Achamos ser necessário e oportuno, enfrentar essa situação com a proposição de um Plano de Valorização do Patrimônio, partindo de uma Estratégia de Reabilitação do Centro Histórico, ou ao menos da Área tombada, que leve em consideração todos os imóveis representantes das várias fases da nossa história, e, não somente, daqueles, poucos, de propriedade pública.
Continuar a dar autorizações, principalmente a bares e restaurantes, sem estacionamento, nem area para conter fora das calçadas os clientes, é um absurdo... Onde encontrar na área tombada da Cidade Velha, o 1,20m de calçadas previsto em lei para uso de pessoas com moblidade reduzida...
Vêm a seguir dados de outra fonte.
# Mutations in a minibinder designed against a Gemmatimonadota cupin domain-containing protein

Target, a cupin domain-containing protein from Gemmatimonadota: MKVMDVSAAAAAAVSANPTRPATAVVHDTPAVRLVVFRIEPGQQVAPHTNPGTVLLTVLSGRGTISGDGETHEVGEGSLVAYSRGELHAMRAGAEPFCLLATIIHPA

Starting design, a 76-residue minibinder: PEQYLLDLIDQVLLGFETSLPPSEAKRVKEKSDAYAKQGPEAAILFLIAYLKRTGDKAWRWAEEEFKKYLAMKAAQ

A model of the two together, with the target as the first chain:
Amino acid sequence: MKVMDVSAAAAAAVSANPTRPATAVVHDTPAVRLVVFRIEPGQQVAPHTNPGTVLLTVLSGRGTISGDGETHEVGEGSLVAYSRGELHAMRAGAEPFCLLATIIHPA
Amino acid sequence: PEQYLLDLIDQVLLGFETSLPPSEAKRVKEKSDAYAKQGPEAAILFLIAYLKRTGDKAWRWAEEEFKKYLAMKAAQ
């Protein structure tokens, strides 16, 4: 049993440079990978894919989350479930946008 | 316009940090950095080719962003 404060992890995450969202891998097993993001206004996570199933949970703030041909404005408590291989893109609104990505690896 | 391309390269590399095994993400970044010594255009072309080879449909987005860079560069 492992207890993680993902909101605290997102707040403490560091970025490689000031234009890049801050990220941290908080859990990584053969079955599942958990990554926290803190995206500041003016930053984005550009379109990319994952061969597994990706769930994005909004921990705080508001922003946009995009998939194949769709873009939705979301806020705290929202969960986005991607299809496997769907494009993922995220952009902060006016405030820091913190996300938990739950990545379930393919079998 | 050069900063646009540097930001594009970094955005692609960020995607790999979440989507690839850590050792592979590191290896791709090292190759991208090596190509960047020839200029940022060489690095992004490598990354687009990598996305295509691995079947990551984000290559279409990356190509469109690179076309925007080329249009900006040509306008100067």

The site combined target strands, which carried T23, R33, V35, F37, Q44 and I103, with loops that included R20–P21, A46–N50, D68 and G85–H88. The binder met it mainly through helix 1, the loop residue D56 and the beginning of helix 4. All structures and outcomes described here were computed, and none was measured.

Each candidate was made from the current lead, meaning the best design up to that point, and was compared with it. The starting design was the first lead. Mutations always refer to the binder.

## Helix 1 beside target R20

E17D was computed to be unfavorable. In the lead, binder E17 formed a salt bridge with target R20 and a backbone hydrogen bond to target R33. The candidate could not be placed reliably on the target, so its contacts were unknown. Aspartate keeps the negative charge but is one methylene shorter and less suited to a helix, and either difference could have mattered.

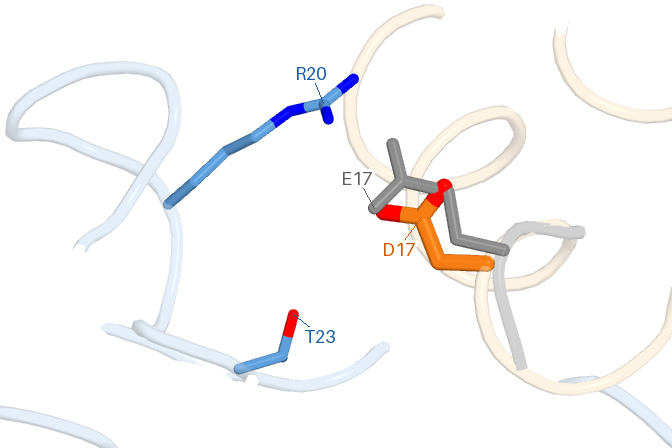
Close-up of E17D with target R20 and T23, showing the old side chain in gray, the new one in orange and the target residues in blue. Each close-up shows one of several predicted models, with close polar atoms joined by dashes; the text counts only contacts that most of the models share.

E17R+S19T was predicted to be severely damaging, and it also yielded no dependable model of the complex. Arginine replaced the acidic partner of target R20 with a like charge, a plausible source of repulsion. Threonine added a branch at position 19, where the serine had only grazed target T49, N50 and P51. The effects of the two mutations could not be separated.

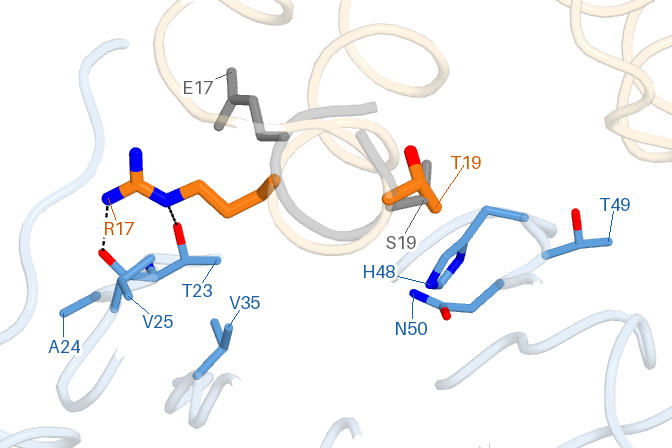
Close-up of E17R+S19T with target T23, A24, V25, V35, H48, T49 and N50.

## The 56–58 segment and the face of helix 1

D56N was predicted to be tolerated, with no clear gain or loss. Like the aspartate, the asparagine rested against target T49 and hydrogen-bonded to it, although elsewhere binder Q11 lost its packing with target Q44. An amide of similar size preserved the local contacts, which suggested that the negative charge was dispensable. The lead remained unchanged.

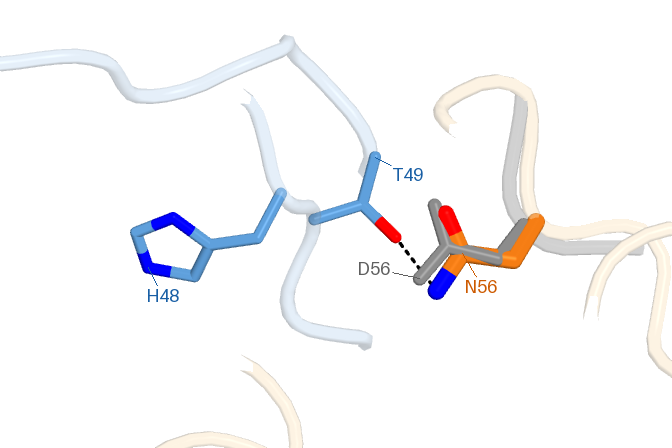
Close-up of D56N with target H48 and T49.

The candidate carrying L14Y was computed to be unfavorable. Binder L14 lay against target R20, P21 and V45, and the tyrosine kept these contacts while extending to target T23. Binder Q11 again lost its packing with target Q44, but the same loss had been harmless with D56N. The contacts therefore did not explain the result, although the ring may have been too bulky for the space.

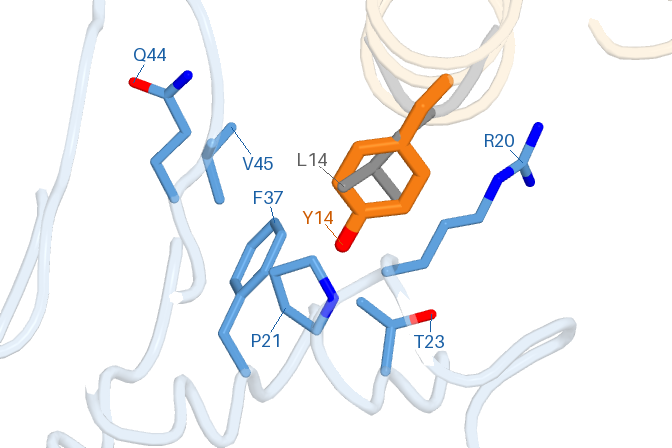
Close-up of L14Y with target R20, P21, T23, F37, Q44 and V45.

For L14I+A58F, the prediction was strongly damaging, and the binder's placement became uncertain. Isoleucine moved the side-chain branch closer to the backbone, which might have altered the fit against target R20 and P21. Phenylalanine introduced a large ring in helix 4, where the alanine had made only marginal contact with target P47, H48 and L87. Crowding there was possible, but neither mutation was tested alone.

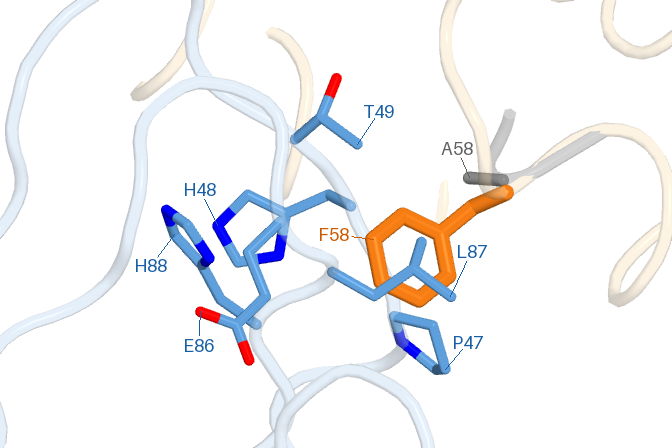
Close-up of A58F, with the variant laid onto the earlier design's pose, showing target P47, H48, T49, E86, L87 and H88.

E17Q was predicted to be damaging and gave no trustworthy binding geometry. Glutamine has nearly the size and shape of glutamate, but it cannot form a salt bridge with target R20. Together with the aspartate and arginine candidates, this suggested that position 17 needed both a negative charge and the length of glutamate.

Entra governo, sai governo e o declínio da área tombada somente aumenta. A Civviva luta, há anos por um pouco de educação: seja patrimonial, que relativa aos transportes, a poluição, as calçadas, citando leis que permanecem ignoradas... Vemos a proposição de ações ocasionais, desordenadas, e desligadas entre si que não ajudam a melhorar a situação geral. No minimo, um plano decenal deveria enfrentar essa realidade, com projetos para as casas de todas as épocas (financiados), enfrentando todos os problemas, desde o transito/poluição sonora, até a passagem da propriedade dos avós para os netos... e quem sabe, o plano seja fruto de uma concorrência pública a nivel nacional.
Você que quer vir morar aqui, não se iluda, nem tudo são flores, e o silencio é principalmente... de quem nos governa.
3 comentários:
Abordagem honesta e oportuna da situação, com ideias que deveriam ser acatadas pelas instituições públicas, não fossem, às vezes, outros interesses (menos nobres) que motivam seus gestores.
Verdade em cada palavra.
Realmente! SILÊNCIO só das autoridades e órgãos públicos responsáveis pela (mal feita e mal vista) fiscalização da preservação do patrimônio pois a responsabilidade, as contas e as noites mal dormidas são todas dos moradores, SÓ DOS MORADORES.